WHAT IS NEEDED:
Every line of the data that contains the string "reliable" must be copied.

*** RECORD SET

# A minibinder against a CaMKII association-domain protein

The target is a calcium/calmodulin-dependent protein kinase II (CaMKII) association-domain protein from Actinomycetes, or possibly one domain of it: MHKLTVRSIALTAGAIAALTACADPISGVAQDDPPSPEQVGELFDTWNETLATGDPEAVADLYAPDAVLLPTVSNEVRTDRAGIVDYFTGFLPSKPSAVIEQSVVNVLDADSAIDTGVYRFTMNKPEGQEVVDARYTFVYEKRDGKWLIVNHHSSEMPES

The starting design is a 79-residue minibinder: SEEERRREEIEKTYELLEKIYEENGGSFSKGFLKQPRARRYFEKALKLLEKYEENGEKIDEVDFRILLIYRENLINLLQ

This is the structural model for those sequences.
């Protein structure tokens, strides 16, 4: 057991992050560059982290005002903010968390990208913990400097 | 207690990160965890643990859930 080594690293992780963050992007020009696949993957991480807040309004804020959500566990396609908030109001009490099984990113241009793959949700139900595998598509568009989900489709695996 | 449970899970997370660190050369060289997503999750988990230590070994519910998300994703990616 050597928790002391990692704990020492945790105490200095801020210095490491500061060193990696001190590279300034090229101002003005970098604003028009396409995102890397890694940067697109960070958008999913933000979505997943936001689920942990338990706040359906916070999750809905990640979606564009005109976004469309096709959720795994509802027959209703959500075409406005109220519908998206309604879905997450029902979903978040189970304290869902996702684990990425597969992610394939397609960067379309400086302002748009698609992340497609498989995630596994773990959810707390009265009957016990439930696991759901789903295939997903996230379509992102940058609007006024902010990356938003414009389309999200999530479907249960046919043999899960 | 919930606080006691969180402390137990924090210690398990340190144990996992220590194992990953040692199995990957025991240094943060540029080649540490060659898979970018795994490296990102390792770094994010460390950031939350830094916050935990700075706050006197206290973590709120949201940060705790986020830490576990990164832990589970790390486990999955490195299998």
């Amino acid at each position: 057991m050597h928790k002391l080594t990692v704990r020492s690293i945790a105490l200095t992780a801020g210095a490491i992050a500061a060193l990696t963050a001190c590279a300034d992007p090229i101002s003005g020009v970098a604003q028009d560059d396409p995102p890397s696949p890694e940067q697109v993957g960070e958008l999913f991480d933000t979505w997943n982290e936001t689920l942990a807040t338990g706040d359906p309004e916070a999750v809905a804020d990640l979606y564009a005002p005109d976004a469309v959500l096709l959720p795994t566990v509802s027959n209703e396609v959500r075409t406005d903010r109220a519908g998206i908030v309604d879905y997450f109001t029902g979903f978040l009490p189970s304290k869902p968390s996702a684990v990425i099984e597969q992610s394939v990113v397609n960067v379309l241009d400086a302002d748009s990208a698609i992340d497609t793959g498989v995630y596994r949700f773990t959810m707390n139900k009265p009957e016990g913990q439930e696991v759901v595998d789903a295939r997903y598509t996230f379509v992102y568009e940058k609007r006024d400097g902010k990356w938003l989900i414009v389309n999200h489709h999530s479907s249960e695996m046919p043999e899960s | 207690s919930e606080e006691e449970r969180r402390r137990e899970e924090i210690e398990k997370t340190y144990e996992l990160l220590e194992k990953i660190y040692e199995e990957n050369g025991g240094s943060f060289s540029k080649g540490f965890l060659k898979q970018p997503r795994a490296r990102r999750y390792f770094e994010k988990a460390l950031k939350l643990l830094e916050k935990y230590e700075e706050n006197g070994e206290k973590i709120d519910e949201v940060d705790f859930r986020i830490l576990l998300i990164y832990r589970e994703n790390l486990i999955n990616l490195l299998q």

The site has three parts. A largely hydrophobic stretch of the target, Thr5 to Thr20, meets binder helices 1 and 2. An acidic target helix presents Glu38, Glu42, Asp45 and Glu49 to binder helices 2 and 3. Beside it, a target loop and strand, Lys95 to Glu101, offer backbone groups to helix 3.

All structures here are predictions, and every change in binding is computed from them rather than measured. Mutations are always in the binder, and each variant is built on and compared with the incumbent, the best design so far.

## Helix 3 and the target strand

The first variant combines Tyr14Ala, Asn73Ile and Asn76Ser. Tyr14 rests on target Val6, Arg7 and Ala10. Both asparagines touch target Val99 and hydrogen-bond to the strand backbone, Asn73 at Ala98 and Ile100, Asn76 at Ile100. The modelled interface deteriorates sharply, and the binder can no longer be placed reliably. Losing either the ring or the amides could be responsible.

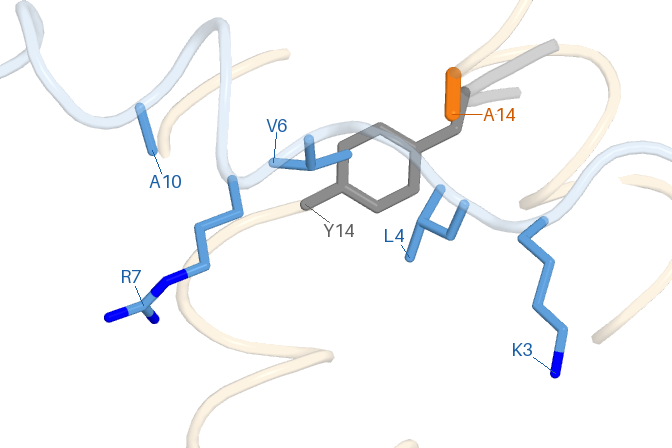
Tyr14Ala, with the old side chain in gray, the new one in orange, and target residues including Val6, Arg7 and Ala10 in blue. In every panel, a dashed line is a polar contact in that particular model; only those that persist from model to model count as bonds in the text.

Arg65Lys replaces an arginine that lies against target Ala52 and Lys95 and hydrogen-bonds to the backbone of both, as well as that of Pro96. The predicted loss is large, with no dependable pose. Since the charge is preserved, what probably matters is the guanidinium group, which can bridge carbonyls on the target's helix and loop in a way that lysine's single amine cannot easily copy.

******
*** RECORD SET

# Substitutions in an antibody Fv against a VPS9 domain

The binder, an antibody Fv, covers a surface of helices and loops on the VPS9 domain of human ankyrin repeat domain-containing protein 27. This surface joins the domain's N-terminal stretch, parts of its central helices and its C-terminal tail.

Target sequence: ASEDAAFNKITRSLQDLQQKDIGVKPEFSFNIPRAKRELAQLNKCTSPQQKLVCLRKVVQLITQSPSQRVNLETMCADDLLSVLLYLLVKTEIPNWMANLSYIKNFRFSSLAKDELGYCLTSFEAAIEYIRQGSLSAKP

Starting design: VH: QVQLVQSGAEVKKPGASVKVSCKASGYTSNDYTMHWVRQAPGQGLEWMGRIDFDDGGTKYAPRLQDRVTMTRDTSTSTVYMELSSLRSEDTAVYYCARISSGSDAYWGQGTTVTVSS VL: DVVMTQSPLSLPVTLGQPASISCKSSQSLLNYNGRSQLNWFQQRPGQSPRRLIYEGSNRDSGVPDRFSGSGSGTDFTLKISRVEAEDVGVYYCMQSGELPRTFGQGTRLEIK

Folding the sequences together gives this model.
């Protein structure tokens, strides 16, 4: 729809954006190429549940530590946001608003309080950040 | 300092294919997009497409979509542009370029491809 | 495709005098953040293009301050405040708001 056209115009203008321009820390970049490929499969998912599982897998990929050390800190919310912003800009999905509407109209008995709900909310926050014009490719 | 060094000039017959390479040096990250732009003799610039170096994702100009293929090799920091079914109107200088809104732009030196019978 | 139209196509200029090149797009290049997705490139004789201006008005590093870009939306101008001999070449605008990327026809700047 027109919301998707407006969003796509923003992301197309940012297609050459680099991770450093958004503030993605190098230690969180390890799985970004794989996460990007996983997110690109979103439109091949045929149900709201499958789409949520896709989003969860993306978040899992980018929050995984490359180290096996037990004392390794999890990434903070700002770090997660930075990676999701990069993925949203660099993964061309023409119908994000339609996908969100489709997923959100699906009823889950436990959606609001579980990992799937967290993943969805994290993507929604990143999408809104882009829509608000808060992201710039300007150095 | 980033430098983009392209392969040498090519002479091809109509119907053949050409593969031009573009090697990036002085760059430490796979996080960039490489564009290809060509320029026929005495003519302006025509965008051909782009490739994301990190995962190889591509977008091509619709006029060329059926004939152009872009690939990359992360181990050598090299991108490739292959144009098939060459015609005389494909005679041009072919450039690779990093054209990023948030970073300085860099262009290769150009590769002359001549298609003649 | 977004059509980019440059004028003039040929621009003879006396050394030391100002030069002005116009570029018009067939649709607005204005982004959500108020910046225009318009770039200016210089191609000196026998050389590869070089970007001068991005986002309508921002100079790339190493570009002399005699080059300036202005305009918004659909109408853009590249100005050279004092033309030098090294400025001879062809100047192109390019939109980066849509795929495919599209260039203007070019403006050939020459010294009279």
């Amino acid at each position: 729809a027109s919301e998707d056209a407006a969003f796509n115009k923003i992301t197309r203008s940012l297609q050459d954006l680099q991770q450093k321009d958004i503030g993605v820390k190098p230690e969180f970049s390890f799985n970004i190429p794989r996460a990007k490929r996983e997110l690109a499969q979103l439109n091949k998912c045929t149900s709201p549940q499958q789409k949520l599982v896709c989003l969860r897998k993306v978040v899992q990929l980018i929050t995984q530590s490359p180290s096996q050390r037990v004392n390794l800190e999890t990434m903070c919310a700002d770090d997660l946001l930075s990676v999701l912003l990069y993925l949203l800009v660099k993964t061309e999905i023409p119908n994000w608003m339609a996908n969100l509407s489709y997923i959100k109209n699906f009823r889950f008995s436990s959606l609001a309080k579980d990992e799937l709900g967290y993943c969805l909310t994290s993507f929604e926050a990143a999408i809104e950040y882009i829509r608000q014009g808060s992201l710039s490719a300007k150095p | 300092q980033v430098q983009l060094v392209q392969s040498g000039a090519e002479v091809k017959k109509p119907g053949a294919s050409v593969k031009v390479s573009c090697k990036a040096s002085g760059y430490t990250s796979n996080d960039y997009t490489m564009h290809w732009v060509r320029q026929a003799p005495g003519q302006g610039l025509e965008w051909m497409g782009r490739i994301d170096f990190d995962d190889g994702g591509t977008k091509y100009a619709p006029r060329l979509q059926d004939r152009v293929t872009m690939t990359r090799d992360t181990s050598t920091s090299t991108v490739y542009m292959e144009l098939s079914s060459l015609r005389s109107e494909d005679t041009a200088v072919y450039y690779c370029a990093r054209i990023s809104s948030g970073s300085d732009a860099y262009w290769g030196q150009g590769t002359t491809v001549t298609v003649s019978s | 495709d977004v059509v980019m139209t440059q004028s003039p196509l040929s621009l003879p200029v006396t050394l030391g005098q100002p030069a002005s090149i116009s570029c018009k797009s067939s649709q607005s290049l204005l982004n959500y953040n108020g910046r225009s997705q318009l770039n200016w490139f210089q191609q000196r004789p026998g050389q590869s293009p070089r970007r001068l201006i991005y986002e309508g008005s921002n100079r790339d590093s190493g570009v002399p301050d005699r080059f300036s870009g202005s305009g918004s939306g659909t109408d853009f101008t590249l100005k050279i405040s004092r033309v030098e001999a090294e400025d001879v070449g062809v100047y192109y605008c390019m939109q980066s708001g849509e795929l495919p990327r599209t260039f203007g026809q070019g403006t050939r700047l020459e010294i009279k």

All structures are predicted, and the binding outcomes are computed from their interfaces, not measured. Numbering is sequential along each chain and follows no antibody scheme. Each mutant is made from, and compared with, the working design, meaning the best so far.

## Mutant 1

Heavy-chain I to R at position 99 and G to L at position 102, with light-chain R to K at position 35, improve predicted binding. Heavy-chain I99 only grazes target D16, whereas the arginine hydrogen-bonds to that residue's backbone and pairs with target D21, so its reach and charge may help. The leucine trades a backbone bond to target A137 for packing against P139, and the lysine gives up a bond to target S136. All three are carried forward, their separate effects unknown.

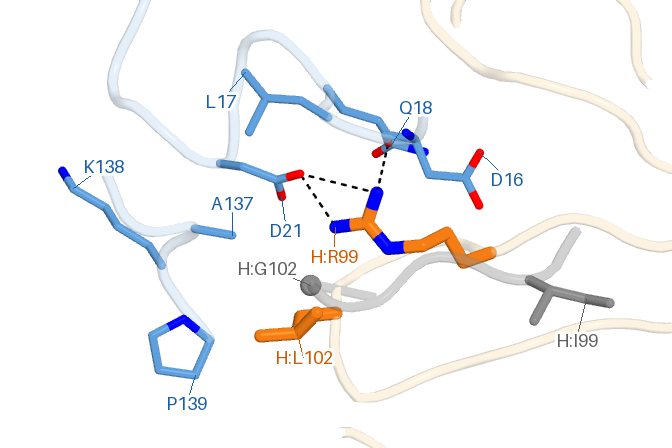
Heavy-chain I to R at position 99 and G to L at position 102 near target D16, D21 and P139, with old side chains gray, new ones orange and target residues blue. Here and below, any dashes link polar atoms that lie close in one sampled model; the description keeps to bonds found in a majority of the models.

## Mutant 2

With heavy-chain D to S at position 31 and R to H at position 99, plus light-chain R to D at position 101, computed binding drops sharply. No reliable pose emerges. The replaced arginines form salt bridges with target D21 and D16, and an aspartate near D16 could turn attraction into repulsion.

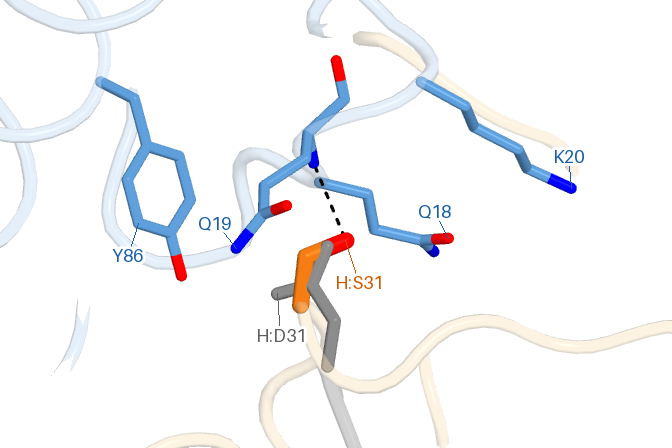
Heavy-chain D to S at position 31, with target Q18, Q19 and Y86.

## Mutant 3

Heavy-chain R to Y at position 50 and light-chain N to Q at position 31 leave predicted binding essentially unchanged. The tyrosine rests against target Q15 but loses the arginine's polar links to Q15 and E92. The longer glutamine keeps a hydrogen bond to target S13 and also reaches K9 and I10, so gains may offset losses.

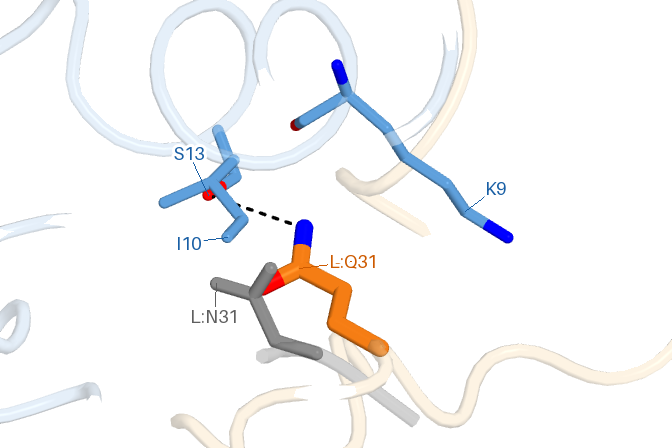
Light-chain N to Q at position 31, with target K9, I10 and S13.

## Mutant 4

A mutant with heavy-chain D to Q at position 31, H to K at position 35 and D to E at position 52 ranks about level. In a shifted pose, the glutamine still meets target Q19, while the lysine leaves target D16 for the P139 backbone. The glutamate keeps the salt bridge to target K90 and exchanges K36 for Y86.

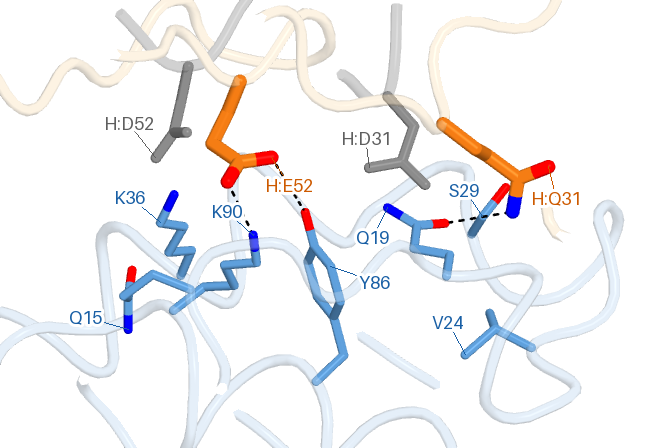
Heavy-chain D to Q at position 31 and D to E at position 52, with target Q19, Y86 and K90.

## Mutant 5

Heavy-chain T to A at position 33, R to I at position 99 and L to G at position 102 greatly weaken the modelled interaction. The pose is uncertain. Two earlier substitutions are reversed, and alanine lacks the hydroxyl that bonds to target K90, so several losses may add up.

******
*** RECORD SET

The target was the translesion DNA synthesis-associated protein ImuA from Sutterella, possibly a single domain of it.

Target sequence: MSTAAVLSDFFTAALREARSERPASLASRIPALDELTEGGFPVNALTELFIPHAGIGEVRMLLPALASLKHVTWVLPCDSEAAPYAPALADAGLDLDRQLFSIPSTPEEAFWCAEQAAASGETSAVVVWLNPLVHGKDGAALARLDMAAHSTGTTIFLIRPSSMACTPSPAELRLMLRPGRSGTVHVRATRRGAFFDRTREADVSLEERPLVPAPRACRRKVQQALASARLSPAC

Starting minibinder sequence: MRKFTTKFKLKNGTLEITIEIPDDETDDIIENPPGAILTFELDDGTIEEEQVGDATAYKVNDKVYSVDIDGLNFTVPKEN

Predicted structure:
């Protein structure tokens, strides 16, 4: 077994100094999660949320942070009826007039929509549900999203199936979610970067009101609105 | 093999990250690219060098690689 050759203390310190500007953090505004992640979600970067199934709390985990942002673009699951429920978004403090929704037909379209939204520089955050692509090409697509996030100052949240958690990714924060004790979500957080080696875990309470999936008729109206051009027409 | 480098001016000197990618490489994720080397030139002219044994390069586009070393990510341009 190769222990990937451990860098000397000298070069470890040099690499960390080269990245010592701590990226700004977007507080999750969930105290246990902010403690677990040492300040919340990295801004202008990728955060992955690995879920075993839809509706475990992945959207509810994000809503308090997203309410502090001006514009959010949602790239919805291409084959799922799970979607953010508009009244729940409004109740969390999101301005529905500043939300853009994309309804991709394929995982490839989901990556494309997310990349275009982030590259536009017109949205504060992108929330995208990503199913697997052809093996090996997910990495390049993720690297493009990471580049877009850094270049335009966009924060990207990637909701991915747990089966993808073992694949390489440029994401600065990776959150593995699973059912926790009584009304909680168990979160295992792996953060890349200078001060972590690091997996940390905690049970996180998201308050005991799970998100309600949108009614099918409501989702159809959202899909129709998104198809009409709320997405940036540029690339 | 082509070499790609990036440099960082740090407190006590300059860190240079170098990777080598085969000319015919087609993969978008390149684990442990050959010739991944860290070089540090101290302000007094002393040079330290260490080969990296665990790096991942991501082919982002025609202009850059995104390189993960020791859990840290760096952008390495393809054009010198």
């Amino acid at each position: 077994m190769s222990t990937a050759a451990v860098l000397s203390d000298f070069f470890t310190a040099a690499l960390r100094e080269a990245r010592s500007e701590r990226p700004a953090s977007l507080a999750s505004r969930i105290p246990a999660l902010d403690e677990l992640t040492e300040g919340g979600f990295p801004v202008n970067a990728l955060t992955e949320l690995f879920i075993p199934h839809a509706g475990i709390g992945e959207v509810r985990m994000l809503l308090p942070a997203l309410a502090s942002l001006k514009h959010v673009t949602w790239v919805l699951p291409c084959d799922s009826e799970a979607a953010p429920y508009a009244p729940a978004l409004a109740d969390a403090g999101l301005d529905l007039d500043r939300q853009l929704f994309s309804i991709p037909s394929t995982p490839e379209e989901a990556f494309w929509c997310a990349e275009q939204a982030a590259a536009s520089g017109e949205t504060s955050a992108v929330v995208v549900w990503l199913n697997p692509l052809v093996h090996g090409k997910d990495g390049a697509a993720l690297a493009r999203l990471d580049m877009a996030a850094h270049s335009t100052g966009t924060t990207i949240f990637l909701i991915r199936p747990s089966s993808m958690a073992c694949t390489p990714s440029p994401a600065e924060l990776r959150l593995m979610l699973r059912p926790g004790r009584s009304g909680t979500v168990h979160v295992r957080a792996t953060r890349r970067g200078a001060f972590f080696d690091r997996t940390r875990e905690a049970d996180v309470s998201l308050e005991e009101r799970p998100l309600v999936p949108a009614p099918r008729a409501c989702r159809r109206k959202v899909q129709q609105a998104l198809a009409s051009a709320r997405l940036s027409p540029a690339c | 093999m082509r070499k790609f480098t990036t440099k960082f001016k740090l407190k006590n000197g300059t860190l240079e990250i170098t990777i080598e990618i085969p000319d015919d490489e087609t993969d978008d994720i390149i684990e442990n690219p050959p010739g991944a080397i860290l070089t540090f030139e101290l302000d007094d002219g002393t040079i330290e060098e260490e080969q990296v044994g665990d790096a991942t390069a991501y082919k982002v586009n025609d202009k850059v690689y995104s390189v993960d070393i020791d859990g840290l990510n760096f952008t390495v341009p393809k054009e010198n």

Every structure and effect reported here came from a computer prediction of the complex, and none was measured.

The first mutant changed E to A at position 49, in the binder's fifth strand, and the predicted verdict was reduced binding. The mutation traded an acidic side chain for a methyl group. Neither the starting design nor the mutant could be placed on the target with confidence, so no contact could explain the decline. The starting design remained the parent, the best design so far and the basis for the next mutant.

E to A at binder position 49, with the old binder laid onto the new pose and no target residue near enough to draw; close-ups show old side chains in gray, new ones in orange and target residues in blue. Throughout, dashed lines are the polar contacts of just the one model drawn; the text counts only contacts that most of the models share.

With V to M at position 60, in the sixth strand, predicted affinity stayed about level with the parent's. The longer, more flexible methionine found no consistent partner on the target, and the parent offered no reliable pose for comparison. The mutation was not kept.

******

WRITTEN SOLUTION:
With heavy-chain D to S at position 31 and R to H at position 99, plus light-chain R to D at position 101, computed binding drops sharply. No reliable pose emerges. The replaced arginines form salt bridges with target D21 and D16, and an aspartate near D16 could turn attraction into repulsion.
With V to M at position 60, in the sixth strand, predicted affinity stayed about level with the parent's. The longer, more flexible methionine found no consistent partner on the target, and the parent offered no reliable pose for comparison. The mutation was not kept.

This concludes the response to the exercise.